Activated TLR4 increases the levels of IL-1β via an Ice Protease-Activating Factor (IPAF) dependent and caspase independent pathway [10]. IL-1β is one of the most central cytokines involved in the acute lung inflammation [35]. It induces the expression of abundant downstream signaling effector molecules of acute phase inflammation [36]. Ethion exposure did not alter the pulmonary expression of IL-1β mRNA whereas; IL-1β immunopositive reaction in alveolar septal cells and airways epithelium was observed. There may be a possibility that we might have overlooked the time point when IL-1β mRNA was altered. However, ethion in combination with LPS significantly increased the IL-1β mRNA expression. Low levels exposures to insecticide acephate enhance responses to LPS induced pro-inflammatory cytokines IL-1β, TNFα, and IFN-γ in rats [37].

Activation of epithelial proinflammatory signaling cascades is mediated by TNF-α which regulates broad spectrum of responses to stress and injury [11]. Individual treatment with ethion or LPS did not show any significant increase in TNFα mRNA expression however, the most pronounced increase in TNFα mRNA was seen only when mice were treated with both ethion and LPS suggesting synergistic response of ethion and LPS. Interestingly, ethion or LPS alone or in combination showed TNF-α immunopositive reaction.
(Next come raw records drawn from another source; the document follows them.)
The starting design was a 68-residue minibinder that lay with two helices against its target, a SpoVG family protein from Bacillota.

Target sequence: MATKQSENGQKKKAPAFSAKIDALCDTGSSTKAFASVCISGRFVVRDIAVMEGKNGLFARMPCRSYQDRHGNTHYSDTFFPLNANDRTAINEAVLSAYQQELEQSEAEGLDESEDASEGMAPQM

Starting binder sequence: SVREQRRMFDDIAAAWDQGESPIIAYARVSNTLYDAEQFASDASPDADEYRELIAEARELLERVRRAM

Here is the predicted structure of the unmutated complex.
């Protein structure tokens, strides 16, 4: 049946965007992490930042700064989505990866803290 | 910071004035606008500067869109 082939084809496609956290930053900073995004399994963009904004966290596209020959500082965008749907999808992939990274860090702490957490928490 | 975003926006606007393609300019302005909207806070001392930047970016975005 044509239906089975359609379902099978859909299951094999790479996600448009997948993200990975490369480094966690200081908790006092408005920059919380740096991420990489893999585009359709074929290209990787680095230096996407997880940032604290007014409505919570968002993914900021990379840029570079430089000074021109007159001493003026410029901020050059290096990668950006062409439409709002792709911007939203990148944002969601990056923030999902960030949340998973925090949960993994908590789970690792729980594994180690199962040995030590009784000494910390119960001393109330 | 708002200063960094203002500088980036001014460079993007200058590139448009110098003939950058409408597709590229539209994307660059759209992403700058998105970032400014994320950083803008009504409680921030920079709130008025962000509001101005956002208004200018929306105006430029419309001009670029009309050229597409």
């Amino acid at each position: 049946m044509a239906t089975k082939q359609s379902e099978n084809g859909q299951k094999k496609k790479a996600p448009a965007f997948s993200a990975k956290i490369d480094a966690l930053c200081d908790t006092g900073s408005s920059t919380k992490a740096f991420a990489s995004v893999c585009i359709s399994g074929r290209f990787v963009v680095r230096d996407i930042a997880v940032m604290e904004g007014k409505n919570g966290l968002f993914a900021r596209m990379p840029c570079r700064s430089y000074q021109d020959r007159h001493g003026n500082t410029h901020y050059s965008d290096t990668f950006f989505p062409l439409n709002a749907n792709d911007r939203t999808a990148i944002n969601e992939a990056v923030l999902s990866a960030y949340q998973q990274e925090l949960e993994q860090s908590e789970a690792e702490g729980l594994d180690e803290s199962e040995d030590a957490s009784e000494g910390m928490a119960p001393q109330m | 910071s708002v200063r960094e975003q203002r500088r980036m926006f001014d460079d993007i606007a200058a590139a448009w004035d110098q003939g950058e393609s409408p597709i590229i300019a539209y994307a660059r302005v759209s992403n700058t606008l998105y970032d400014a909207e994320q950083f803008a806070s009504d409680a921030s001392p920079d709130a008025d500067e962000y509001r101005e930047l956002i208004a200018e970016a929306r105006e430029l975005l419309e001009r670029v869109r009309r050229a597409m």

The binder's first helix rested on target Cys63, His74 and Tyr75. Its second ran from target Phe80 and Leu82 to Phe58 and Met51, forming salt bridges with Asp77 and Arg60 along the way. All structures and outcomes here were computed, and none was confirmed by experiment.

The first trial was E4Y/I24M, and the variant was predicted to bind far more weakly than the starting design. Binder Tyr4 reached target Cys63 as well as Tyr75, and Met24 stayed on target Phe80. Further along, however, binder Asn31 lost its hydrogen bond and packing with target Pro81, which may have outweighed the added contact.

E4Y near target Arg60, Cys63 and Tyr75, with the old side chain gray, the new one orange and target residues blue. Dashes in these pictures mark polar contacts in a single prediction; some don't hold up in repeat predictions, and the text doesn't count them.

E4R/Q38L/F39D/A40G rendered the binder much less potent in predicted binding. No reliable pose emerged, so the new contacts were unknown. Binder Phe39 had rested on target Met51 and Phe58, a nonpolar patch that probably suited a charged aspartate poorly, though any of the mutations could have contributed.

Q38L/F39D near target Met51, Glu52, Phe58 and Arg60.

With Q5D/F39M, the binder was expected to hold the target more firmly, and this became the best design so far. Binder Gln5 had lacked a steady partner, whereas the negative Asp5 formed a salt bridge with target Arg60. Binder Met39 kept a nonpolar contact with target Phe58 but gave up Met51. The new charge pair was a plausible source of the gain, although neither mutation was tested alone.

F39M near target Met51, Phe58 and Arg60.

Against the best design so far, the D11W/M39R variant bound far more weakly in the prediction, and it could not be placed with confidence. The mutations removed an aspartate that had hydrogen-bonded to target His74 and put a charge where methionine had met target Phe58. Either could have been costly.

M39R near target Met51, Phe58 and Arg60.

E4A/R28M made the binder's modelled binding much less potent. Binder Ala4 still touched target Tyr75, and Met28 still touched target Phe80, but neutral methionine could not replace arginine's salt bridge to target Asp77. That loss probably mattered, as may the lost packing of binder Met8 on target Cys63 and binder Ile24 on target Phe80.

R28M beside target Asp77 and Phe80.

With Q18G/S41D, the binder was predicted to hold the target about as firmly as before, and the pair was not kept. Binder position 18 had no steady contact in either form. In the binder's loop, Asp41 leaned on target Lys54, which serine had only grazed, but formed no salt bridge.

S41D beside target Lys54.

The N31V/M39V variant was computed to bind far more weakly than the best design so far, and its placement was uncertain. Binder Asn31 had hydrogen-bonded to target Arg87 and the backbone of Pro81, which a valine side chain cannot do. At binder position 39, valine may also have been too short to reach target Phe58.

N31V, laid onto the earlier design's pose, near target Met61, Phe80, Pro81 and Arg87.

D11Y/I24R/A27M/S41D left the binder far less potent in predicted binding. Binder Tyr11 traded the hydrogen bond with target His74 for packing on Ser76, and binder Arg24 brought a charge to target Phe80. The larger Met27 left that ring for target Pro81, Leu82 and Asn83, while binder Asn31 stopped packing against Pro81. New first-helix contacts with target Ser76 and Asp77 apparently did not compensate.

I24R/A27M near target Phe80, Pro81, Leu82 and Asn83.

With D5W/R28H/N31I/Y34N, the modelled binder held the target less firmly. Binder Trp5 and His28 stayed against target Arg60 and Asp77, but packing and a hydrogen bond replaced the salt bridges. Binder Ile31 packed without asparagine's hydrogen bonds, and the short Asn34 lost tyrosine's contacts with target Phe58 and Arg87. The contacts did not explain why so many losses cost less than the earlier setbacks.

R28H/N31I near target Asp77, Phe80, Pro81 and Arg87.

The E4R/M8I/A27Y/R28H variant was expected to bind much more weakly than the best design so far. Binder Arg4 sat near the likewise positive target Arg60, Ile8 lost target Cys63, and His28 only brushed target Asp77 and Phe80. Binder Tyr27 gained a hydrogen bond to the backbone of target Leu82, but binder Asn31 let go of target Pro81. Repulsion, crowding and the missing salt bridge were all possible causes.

Similarly, parathion treatment of alveolar macrophages did not significantly increase TNF-α mRNA but significantly increase TNF-α protein release in guinea pigs [38]. TNF-α facilitate migration of neutrophils into inflamed lungs, hence, the higher levels of lung inflammation observed in mice exposed to ethion and LPS may be due to increased expression of cytokines such as TNF-α.

The assessment of genotoxic potential of a pesticide is of prime importance in the field of genetic toxicology. Tail length and tail DNA% are very reliable parameters to predict DNA damage [39]. The presence of comet and significant increase in tail parameters following individual exposure to ethion or LPS was observed. Ethion is known to induce genotoxicity in chicks [40] and Anopheles culicifacies [41]. Similarly, LPS induces indirect DNA damage in peripheral blood mononuclear cells of human and mice which might be due to induction of oxidative stress [42]. LPS activates macrophage and production of nitrite and nitrating agent that damages the cell membrane resulting DNA damage and cell death [43]. The data taken together suggest single dietary exposure to ethion at 8 mg kg− 1 has the potential to cause genotoxicity.

The present study did not validate the mechanism(s) involved in production of inflammatory mediators after ethion exposure. Secondly, the acute change within 24 h could be affected by several other factors and it could be transient change hence data beyond 24 h exposure need to be compared. However, the enhanced level of TLR4, IL-1β and TNF-α mRNA expression after ethion is combined with LPS as observed in the present and earlier studies [2, 7] depicts that these could serve as potential markers in ethion induced lung injury and could also serve as targets for therapy research. The present study encourages further experimentation on the human pulmonary cell lines. Effective therapies can be developed in future to mitigate pulmonary effects induced by ethion exposure based on knowledge of mechanism(s) and mediators involved in ethion induced lung injury.

Conclusions

We conclude that single dietary ethion exposure at 8 mg kg− 1 cause lung inflammation, alter lung histology and pulmonary expression of TLR4 mRNA. Furthermore, pre-treatment with ethion produces synergistic response to LPS induced expression of TLR4 mRNA. However, further comprehensive studies are needed for understanding the role of the molecular pathway(s) dysregulated during ethion induced lung damage and to identify other vulnerable target organs.